Czasem promocję kusza na tyle, że nie da rady się opamiętać i na zakupy się pójdzie. Mimo swoich ograniczeń niektóre tak kuszą, że po prostu muszę je mieć. Nie jest tego dużo, ale zawsze coś.
Niektóre z tych produktów były mi potrzebne i testy zaczęłam już na wstępie. Najbardziej z tych wszystkich rzeczy to ciekawi mnie tez żel do twarzy. A teraz bardziej szczegółowo przedstawię co do mnie trafiło :
1. Dermedic, Normacne Preventi - Antybakteryjny żel do mycia do skóry mieszanej i tłustej - Najbardziej interesujący, bo typowo do mojego rodzaju skóry, być może skusi się lepiej niż inne tego typu produkty, oby, bo trzymam za niego mocno kciuki.

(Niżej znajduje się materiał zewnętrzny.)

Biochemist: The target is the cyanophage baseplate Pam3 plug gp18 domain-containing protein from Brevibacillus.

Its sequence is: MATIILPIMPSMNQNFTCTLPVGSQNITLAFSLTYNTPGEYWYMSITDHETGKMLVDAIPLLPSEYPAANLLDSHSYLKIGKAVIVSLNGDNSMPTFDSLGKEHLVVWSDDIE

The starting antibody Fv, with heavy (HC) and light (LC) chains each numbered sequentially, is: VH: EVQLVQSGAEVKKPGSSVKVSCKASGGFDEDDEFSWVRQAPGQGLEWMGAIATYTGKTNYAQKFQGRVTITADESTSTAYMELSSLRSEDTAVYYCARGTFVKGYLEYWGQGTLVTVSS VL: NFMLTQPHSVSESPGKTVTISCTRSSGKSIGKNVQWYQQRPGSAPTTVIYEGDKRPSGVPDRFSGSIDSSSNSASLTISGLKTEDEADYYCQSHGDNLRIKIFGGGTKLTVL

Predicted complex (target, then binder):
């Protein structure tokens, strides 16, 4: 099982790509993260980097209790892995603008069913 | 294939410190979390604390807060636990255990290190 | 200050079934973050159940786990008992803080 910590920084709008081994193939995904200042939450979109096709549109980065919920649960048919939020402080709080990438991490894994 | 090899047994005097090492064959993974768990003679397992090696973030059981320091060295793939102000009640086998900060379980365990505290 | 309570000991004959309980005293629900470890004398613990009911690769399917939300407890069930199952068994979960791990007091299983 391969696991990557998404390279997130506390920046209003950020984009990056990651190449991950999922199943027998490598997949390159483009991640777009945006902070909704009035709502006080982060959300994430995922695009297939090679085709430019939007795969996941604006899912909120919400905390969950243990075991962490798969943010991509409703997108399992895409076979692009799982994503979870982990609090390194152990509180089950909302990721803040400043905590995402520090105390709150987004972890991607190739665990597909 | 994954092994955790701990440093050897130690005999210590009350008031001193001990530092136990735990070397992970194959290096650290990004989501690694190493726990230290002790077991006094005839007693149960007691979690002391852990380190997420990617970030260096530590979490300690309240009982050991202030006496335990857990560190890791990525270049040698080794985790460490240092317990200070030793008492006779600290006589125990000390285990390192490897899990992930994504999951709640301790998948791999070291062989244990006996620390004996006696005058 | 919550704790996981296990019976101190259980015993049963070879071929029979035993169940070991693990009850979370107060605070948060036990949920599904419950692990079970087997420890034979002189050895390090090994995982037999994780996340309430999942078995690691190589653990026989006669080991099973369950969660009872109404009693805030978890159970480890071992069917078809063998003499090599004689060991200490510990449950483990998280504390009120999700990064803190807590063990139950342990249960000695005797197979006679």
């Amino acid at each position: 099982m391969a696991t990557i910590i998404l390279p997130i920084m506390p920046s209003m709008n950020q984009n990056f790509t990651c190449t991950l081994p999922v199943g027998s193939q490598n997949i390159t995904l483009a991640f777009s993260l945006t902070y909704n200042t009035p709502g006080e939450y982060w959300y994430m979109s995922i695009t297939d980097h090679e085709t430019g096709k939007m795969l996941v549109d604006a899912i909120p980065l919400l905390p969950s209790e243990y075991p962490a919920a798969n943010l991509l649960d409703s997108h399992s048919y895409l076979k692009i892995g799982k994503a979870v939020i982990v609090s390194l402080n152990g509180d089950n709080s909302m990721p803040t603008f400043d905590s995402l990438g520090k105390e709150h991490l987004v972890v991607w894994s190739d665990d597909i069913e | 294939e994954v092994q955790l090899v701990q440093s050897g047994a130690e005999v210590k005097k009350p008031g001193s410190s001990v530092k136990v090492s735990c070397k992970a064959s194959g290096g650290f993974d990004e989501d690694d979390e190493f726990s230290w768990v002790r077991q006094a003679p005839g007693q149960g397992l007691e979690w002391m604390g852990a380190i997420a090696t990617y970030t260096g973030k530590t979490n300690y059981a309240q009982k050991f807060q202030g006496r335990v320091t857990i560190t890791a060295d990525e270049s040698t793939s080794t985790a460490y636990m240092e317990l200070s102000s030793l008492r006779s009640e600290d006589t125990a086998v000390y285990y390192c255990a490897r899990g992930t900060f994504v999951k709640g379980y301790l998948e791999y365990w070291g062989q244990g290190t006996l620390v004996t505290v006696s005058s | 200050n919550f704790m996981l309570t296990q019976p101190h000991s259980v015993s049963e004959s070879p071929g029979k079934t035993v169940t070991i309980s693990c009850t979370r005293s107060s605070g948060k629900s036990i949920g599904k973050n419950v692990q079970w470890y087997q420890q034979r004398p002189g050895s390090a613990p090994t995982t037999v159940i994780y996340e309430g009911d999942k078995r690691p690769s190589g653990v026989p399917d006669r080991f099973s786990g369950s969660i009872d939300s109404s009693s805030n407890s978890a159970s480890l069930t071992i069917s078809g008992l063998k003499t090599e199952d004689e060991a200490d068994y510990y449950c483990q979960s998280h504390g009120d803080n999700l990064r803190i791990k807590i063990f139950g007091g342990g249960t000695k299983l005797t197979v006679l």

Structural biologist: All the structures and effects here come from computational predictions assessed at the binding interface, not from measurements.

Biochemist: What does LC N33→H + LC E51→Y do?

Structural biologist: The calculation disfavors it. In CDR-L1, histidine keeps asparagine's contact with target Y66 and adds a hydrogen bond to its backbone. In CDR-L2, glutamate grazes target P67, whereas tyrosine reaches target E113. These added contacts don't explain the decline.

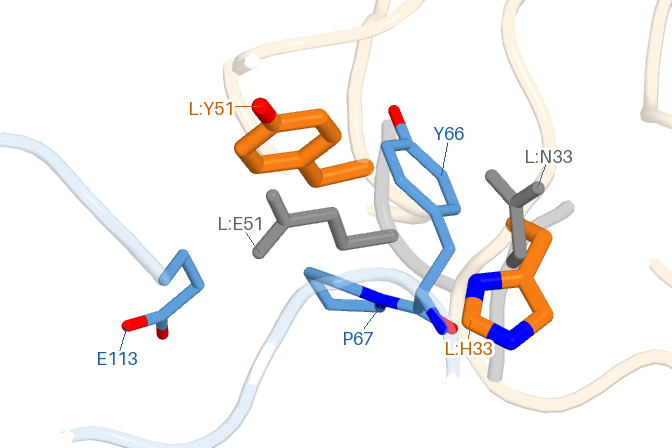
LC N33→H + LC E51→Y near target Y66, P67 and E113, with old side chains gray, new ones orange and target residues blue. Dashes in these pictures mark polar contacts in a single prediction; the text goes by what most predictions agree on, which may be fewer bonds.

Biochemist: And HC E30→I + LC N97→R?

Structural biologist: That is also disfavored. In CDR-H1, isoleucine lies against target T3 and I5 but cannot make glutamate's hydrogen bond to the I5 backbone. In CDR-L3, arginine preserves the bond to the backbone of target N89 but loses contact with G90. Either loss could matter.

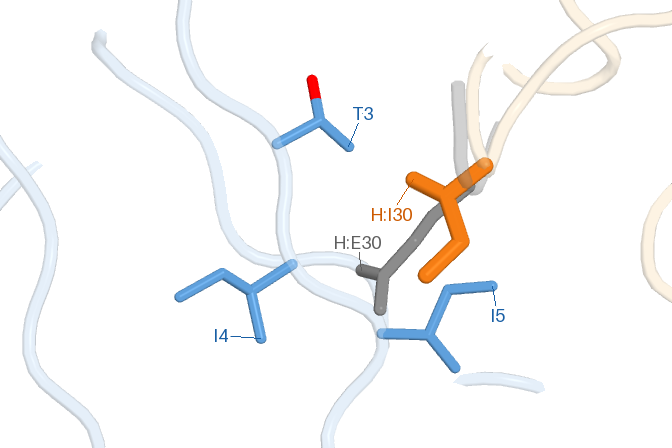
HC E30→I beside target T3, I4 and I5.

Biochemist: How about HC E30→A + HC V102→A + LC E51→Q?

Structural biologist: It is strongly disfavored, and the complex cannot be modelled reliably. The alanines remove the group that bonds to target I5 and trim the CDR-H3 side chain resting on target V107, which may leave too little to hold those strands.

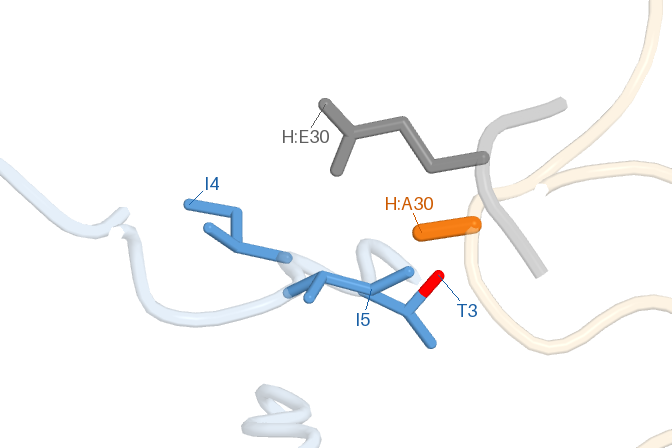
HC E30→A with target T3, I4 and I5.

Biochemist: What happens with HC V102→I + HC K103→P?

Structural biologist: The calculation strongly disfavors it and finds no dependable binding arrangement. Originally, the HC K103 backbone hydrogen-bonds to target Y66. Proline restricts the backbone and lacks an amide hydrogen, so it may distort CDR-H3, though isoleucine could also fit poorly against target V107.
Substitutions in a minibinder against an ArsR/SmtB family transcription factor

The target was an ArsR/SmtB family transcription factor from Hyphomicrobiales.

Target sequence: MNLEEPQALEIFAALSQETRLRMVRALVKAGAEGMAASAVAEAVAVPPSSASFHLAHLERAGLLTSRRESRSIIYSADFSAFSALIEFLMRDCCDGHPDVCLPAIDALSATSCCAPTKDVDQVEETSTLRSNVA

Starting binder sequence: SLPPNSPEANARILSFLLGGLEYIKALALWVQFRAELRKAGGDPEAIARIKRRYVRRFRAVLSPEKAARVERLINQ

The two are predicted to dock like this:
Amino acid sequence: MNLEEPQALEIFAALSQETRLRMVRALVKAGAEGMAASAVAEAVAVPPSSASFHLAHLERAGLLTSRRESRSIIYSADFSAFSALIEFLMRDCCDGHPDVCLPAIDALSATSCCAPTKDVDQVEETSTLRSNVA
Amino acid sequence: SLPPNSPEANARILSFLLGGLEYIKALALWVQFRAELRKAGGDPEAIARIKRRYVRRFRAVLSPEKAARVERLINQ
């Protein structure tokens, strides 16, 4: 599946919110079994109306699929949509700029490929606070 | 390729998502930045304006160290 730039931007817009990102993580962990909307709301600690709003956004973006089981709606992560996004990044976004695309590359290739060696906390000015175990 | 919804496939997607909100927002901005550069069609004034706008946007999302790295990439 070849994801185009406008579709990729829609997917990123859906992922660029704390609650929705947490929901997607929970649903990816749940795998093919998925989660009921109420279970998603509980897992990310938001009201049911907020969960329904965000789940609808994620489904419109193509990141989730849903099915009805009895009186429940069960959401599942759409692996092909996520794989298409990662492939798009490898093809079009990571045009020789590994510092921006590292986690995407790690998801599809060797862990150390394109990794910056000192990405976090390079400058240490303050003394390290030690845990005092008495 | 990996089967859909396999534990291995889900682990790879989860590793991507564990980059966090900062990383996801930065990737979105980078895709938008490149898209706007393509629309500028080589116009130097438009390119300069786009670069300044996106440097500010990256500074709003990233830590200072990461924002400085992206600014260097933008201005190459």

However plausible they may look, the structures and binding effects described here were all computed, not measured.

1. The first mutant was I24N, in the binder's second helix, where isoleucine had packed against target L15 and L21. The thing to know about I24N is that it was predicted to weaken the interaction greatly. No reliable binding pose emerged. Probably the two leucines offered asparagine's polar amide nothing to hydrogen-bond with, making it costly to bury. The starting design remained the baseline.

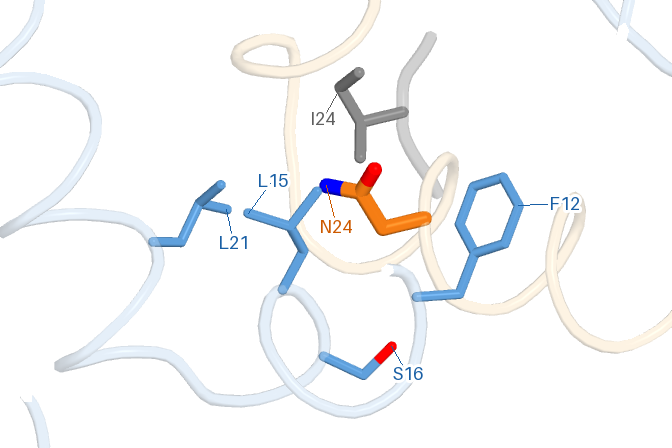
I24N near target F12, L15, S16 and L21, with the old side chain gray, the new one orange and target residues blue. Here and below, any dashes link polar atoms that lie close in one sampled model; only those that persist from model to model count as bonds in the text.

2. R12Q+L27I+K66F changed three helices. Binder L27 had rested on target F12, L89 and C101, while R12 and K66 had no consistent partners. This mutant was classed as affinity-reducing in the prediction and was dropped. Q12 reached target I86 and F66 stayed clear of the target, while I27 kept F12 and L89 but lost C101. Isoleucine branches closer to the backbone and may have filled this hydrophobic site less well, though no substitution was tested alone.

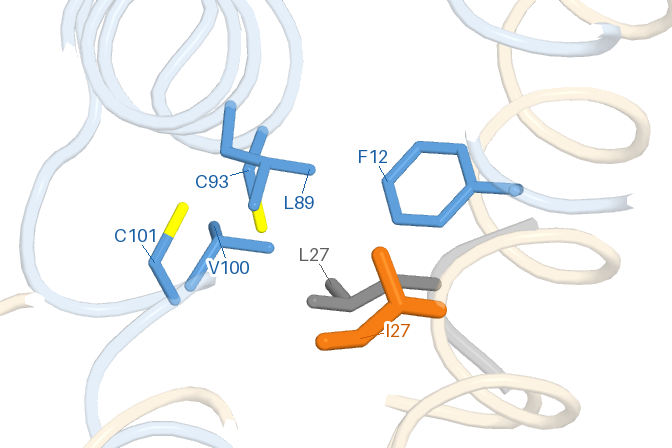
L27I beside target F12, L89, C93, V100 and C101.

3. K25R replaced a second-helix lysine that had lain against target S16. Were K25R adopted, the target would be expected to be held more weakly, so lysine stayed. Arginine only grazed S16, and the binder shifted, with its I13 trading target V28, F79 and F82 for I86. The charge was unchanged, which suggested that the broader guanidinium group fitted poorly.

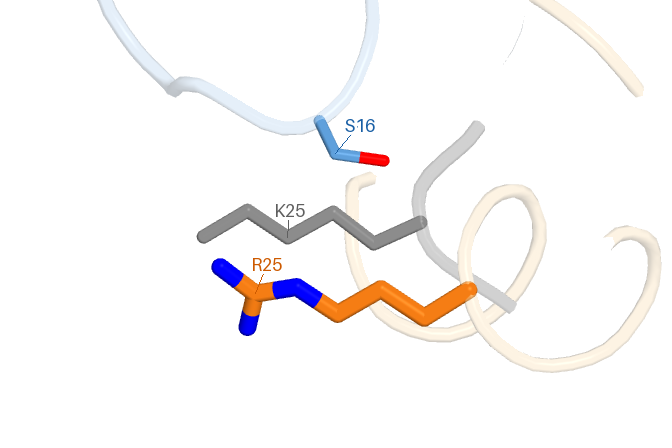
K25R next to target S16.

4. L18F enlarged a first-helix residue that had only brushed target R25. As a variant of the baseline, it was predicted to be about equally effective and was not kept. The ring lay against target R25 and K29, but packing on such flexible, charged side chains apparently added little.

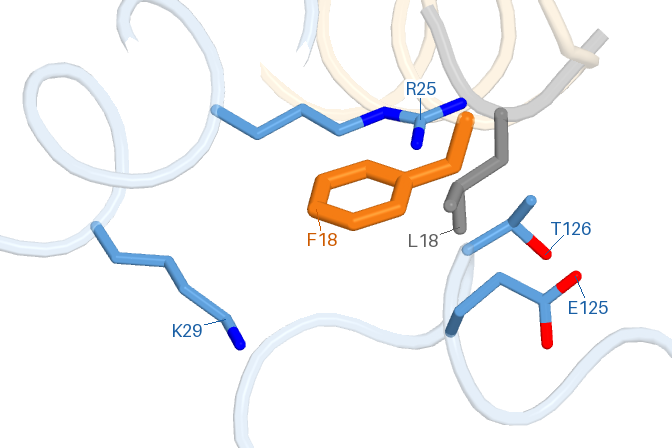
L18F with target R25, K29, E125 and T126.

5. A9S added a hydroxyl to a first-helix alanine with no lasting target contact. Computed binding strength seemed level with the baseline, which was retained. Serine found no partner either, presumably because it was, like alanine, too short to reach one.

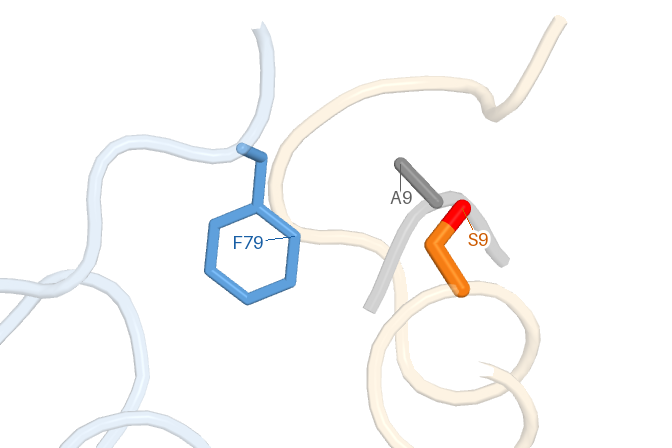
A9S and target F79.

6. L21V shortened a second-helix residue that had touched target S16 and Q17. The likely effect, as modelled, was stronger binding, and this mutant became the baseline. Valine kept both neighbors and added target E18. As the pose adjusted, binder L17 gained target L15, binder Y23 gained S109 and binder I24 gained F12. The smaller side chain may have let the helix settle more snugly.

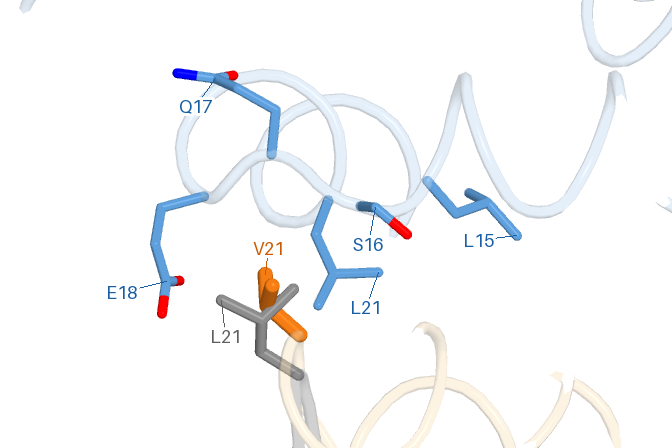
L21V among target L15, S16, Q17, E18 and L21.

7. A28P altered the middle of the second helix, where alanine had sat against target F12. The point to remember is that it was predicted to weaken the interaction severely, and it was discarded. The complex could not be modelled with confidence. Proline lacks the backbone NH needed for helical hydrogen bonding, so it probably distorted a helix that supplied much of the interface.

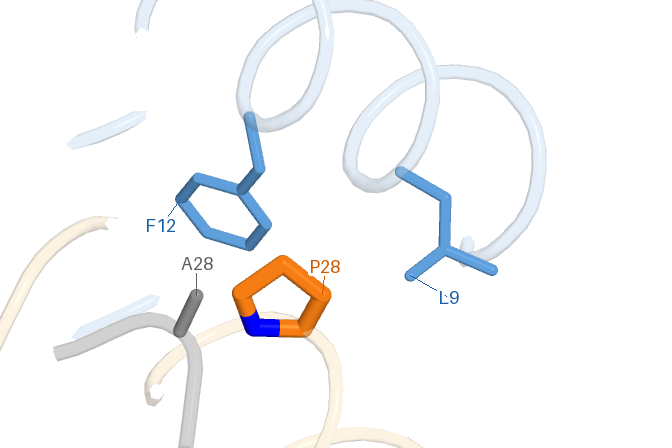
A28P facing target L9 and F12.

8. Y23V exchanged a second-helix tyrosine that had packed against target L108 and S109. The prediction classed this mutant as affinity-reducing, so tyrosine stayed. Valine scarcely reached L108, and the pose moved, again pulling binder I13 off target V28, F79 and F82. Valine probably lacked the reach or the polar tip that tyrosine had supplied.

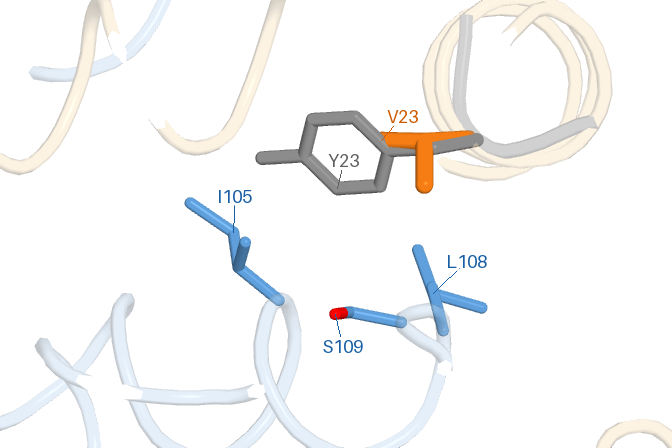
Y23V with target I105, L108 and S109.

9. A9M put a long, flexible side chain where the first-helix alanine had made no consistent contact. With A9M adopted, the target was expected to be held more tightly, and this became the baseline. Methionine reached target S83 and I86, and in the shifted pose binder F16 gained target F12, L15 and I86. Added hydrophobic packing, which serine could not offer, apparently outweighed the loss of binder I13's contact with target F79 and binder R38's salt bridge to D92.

2. Puderm - Nose pore strips, Tea free - Męczę się i męczę z wągrami na nosie to postanowiłam coś z tym zdziałać, a czy dobrze zainwestowałam pieniądze to się dopiero okaże w czasie
3. Lovely - Nail Care, Silky Power (Odżywka z jedwabiem) - Szukałam odzywki z Eveline ale skoro jej nie znalazłam to pokusiłam się o takie cudeńko w dziwnym aczkolwiek fajnym opakowaniu
4. Manhattan - Soft Compact Powder (Puder prasowany) - Szukałam pudru z gąbeczką bo moja to już normalnie woła o pomstę do nieba, skusiłam się na ten puder, jak dla mnie puder to puder bez większego znaczenia byle by zmatowił, więc pewnie tragedii pod tym względem nie będzie.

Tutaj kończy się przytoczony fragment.